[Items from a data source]

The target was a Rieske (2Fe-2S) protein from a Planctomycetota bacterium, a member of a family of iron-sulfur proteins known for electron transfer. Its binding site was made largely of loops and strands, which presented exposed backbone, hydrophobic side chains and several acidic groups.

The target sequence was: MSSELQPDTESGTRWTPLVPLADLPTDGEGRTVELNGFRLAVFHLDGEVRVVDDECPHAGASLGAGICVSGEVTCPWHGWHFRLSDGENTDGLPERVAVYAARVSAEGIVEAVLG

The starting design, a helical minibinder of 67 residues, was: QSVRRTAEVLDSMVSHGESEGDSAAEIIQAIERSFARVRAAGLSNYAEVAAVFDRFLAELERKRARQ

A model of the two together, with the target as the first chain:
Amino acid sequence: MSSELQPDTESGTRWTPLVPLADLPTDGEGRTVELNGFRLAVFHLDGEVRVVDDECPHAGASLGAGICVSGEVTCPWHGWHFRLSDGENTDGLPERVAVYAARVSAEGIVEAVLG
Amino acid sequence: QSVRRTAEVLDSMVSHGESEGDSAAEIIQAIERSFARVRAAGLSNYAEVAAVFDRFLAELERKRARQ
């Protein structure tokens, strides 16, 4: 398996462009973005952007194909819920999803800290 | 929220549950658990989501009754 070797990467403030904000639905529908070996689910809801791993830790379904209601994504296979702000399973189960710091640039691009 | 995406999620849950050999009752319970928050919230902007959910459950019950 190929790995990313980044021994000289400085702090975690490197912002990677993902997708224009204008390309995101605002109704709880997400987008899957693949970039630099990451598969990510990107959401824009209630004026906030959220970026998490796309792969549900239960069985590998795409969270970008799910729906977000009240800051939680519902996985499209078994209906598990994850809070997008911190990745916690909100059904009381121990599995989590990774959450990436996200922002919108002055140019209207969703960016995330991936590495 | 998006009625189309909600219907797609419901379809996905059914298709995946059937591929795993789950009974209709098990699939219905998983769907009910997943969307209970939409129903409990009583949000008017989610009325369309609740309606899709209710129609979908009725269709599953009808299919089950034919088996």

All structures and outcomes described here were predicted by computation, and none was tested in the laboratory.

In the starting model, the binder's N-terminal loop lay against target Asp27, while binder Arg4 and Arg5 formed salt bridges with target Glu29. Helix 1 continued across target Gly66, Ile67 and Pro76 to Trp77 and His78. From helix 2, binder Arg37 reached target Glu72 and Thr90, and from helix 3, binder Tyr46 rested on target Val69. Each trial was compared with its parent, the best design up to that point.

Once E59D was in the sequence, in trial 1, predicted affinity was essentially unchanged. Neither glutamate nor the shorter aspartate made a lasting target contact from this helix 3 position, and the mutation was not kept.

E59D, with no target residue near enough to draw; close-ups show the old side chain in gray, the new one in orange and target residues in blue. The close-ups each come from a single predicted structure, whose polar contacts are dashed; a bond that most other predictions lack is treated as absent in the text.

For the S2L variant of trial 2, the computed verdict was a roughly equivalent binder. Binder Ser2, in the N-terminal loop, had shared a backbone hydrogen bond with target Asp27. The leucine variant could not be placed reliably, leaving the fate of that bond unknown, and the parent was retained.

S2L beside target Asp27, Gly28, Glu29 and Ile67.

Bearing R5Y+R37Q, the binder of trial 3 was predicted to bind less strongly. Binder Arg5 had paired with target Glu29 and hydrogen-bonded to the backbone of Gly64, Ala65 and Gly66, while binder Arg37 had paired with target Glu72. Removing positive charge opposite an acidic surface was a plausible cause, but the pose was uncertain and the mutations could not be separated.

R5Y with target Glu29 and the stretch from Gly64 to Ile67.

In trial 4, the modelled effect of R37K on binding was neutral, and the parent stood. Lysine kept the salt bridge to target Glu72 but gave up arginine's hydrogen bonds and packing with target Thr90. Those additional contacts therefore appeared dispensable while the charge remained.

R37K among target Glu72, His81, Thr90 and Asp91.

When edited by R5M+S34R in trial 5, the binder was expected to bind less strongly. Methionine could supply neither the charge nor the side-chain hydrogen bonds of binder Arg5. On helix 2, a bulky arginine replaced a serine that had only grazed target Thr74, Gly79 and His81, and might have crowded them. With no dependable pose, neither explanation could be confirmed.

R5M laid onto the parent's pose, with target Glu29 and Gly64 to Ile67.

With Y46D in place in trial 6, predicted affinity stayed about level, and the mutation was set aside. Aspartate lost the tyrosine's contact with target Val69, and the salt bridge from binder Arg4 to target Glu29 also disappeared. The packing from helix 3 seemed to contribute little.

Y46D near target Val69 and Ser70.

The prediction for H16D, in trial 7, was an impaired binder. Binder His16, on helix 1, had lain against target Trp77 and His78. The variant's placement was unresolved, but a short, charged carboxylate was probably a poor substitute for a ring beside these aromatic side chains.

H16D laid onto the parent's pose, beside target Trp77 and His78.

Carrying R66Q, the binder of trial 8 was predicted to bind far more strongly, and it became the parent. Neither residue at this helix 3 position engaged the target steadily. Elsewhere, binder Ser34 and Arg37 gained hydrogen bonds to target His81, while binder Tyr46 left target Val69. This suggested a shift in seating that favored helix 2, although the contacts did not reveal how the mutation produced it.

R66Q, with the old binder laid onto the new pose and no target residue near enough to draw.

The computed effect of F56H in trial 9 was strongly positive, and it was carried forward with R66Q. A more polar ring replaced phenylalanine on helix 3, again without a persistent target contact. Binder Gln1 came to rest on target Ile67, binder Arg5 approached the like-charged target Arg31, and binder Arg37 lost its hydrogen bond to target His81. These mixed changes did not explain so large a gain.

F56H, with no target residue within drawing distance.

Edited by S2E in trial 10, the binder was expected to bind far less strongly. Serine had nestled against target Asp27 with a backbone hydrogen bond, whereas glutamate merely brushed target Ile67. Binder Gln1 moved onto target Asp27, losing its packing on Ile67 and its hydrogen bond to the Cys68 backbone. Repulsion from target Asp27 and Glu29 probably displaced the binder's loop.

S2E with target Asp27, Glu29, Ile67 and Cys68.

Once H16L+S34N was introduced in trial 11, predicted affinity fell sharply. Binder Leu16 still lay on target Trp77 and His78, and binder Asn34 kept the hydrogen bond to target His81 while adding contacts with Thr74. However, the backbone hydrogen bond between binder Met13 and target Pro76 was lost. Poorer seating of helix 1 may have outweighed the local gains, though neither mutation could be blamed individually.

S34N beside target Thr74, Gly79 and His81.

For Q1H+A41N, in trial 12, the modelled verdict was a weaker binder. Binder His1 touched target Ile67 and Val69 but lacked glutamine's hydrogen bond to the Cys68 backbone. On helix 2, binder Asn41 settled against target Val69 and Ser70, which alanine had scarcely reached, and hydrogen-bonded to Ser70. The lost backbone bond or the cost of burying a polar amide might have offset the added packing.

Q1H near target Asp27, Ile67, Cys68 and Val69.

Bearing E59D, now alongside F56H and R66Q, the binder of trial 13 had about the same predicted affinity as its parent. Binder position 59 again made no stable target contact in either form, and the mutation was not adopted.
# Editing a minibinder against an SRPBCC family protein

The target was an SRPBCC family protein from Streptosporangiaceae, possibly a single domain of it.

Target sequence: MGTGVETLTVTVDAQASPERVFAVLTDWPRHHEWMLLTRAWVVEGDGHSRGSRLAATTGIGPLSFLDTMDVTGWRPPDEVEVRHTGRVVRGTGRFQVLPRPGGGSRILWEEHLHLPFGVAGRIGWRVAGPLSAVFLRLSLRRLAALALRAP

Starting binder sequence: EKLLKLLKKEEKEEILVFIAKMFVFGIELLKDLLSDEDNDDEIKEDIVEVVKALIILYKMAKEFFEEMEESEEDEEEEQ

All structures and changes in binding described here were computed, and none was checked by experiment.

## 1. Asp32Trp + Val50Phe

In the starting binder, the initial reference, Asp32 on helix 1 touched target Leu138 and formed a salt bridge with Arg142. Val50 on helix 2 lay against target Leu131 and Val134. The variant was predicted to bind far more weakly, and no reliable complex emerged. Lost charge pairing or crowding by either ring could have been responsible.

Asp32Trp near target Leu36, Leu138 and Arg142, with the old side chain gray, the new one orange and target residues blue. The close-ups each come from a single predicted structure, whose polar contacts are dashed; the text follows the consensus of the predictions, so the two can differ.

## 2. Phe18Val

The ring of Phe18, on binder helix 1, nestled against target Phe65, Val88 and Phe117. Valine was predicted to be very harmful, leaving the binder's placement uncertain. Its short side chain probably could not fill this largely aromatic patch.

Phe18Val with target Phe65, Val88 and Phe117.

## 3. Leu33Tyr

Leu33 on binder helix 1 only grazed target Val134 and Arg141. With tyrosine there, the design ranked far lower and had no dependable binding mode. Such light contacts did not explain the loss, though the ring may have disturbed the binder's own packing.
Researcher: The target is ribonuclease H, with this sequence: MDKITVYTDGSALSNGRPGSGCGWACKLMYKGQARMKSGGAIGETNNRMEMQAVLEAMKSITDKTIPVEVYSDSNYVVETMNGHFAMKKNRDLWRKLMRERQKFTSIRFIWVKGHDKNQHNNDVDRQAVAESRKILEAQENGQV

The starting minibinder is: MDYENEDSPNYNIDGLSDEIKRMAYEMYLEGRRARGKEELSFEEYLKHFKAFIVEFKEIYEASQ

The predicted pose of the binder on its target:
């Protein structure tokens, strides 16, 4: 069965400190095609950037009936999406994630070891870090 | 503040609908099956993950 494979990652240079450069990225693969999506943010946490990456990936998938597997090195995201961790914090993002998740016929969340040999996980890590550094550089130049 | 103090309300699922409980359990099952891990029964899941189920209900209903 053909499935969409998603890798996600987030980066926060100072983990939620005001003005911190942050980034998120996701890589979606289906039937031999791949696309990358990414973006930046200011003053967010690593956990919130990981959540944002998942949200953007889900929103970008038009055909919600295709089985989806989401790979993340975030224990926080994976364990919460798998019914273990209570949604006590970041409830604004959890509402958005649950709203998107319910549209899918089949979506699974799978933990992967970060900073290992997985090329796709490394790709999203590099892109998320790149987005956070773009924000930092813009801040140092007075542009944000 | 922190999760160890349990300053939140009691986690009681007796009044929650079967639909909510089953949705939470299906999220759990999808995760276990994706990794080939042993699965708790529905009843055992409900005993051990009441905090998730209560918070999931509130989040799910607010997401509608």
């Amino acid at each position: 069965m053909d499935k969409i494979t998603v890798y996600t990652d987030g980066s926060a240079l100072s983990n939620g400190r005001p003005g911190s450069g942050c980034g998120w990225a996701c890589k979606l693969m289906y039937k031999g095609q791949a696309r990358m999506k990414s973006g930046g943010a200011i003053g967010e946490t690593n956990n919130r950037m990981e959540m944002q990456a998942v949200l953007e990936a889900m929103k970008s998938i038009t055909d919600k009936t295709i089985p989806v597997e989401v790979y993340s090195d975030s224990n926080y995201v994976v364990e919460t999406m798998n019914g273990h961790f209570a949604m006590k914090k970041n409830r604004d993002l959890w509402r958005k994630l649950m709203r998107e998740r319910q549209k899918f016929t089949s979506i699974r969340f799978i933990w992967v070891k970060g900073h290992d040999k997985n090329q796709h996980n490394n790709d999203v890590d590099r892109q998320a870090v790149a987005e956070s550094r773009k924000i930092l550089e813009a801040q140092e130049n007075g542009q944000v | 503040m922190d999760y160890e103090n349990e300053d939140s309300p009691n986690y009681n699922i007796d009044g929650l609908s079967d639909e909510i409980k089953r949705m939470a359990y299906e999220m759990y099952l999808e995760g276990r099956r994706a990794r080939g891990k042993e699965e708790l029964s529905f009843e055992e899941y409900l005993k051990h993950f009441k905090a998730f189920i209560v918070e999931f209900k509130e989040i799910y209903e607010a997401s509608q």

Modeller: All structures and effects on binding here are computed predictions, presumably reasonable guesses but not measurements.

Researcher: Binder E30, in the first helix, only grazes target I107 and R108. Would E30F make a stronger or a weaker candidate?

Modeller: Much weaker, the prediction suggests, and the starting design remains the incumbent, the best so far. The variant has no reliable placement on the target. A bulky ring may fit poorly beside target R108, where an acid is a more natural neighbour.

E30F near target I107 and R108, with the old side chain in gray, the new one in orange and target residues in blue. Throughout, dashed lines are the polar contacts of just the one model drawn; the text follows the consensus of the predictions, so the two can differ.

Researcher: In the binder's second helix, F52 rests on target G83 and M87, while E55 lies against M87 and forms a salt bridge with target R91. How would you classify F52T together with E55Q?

_Assignment_: Across the records above, tally the lines that contain "close" and return the number alone.

_Worked solution_: 2